### [What you will do]
Beginning at the line that contains "For this binder, the" and finishing at the line that contains "Compared with that", output the data below exactly. Include both end lines and no pictures.

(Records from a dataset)
%%
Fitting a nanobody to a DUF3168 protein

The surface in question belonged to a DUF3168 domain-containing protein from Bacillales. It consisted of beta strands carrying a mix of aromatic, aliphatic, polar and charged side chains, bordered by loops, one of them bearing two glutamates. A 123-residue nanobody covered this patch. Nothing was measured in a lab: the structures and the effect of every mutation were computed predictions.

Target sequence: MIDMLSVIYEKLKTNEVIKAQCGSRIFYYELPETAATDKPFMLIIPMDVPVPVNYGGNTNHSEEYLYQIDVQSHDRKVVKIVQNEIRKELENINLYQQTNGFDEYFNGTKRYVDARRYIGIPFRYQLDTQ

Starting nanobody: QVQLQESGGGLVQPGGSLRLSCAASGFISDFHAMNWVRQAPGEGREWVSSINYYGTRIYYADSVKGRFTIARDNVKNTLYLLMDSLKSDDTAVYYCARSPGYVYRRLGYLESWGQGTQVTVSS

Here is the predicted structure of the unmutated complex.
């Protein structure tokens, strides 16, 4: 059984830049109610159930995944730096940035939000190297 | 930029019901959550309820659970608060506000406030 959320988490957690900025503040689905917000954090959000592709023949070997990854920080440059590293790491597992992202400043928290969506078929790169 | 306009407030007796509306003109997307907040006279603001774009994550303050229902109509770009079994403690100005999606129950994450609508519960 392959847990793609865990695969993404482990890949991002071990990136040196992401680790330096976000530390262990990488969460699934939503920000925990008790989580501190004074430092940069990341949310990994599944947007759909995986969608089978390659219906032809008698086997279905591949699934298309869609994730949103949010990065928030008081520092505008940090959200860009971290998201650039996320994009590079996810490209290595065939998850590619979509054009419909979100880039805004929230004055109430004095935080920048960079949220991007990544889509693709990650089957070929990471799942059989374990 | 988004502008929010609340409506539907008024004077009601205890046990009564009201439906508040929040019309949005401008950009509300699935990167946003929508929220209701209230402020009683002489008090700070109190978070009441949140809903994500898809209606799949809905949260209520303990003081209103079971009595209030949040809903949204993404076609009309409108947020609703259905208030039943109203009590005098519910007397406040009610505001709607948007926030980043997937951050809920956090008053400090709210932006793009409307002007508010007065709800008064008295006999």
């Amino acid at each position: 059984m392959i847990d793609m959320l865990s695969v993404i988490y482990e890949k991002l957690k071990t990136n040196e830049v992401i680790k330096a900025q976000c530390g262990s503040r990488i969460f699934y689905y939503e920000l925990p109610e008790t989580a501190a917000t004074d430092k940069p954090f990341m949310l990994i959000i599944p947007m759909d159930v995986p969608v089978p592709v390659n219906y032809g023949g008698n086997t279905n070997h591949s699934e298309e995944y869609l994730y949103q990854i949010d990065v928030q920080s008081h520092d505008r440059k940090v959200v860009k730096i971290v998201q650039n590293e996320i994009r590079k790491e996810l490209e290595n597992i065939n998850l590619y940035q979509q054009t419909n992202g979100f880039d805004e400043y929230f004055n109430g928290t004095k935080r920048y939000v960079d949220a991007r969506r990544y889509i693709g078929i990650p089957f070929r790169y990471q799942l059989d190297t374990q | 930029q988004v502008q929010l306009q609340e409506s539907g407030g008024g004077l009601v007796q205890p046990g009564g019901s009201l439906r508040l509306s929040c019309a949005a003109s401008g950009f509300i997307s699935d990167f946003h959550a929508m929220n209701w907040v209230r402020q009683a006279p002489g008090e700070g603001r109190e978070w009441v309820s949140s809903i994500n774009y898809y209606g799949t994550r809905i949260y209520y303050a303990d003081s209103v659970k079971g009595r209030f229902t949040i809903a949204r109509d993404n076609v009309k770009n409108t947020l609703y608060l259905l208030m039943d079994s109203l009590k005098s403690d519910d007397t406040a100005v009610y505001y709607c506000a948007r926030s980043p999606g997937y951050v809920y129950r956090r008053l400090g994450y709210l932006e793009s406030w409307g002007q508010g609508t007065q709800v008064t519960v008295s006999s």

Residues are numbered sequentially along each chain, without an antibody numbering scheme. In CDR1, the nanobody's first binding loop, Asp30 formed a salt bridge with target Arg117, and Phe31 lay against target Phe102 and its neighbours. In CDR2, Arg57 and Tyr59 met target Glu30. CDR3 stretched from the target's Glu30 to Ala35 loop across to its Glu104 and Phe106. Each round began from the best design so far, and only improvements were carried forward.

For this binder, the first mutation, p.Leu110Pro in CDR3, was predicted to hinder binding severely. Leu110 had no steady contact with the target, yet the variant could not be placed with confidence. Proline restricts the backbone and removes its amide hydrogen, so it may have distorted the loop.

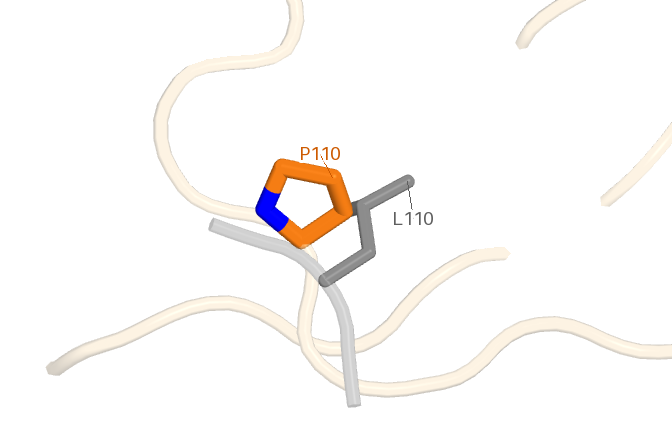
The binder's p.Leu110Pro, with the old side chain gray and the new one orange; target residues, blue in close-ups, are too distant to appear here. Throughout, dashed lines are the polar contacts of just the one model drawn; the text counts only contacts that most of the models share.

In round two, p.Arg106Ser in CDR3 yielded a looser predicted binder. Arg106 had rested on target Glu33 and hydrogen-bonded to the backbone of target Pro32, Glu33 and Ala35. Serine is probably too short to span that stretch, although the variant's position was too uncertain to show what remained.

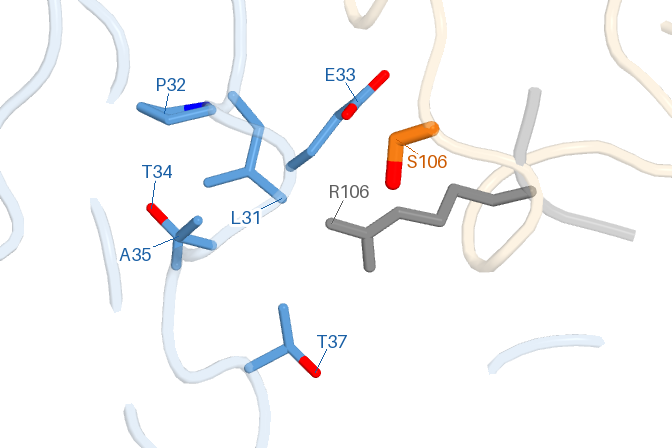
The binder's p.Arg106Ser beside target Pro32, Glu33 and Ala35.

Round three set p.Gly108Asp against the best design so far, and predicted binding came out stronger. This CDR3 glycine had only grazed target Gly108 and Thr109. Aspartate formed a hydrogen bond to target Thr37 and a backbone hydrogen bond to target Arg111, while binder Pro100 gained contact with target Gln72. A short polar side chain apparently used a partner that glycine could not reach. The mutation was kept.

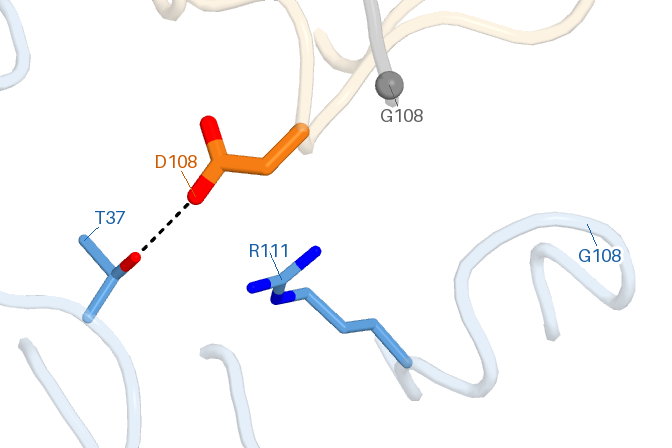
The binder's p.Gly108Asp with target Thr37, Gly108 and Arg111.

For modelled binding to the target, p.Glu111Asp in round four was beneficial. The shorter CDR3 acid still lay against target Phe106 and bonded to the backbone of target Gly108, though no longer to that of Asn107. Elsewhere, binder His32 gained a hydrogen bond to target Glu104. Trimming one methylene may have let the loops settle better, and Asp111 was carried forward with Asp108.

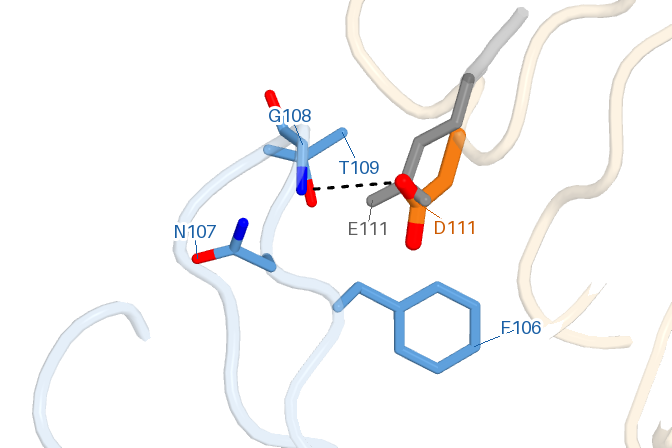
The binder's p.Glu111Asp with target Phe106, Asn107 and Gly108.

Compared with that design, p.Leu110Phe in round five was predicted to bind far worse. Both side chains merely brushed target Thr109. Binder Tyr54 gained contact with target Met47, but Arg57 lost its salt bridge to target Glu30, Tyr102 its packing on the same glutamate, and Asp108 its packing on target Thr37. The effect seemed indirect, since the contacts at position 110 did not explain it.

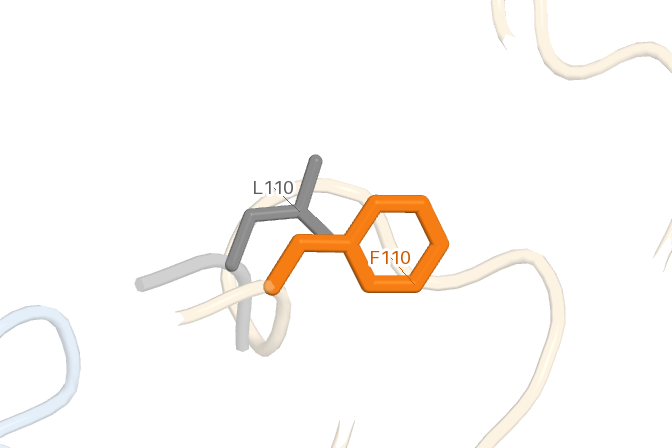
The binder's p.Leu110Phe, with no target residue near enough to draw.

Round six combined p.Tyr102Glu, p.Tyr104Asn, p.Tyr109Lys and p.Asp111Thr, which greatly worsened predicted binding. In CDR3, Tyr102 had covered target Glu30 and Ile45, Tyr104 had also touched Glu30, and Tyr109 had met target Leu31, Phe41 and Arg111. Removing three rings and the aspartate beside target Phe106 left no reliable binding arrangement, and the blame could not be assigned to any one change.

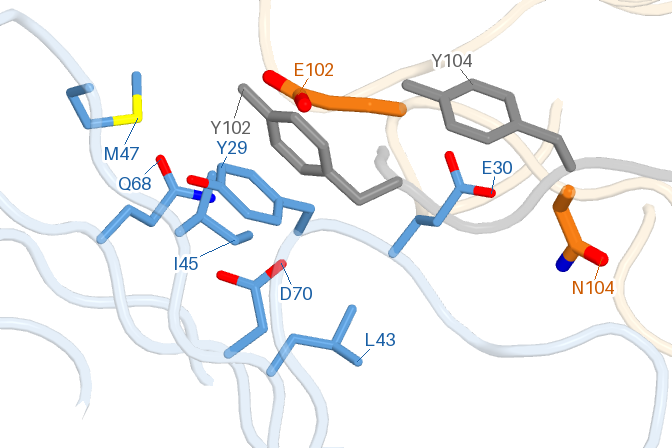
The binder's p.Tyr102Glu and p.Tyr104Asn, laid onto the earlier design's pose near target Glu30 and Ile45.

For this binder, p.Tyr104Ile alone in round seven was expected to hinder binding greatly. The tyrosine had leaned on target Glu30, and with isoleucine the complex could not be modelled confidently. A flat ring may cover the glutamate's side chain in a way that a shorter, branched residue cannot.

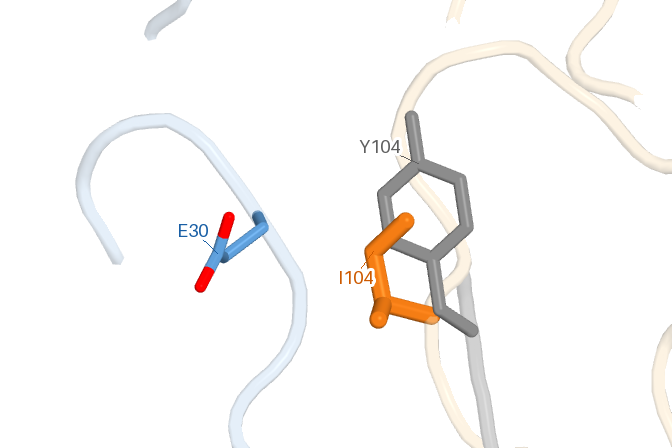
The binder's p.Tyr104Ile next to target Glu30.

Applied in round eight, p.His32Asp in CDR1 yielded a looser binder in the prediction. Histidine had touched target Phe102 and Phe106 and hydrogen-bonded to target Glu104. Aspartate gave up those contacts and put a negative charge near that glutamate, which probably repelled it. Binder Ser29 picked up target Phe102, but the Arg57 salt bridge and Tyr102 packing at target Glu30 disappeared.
%%
### [The completed task]
For this binder, the first mutation, p.Leu110Pro in CDR3, was predicted to hinder binding severely. Leu110 had no steady contact with the target, yet the variant could not be placed with confidence. Proline restricts the backbone and removes its amide hydrogen, so it may have distorted the loop.

The binder's p.Leu110Pro, with the old side chain gray and the new one orange; target residues, blue in close-ups, are too distant to appear here. Throughout, dashed lines are the polar contacts of just the one model drawn; the text counts only contacts that most of the models share.

In round two, p.Arg106Ser in CDR3 yielded a looser predicted binder. Arg106 had rested on target Glu33 and hydrogen-bonded to the backbone of target Pro32, Glu33 and Ala35. Serine is probably too short to span that stretch, although the variant's position was too uncertain to show what remained.

The binder's p.Arg106Ser beside target Pro32, Glu33 and Ala35.

Round three set p.Gly108Asp against the best design so far, and predicted binding came out stronger. This CDR3 glycine had only grazed target Gly108 and Thr109. Aspartate formed a hydrogen bond to target Thr37 and a backbone hydrogen bond to target Arg111, while binder Pro100 gained contact with target Gln72. A short polar side chain apparently used a partner that glycine could not reach. The mutation was kept.

The binder's p.Gly108Asp with target Thr37, Gly108 and Arg111.

For modelled binding to the target, p.Glu111Asp in round four was beneficial. The shorter CDR3 acid still lay against target Phe106 and bonded to the backbone of target Gly108, though no longer to that of Asn107. Elsewhere, binder His32 gained a hydrogen bond to target Glu104. Trimming one methylene may have let the loops settle better, and Asp111 was carried forward with Asp108.

The binder's p.Glu111Asp with target Phe106, Asn107 and Gly108.

Compared with that design, p.Leu110Phe in round five was predicted to bind far worse. Both side chains merely brushed target Thr109. Binder Tyr54 gained contact with target Met47, but Arg57 lost its salt bridge to target Glu30, Tyr102 its packing on the same glutamate, and Asp108 its packing on target Thr37. The effect seemed indirect, since the contacts at position 110 did not explain it.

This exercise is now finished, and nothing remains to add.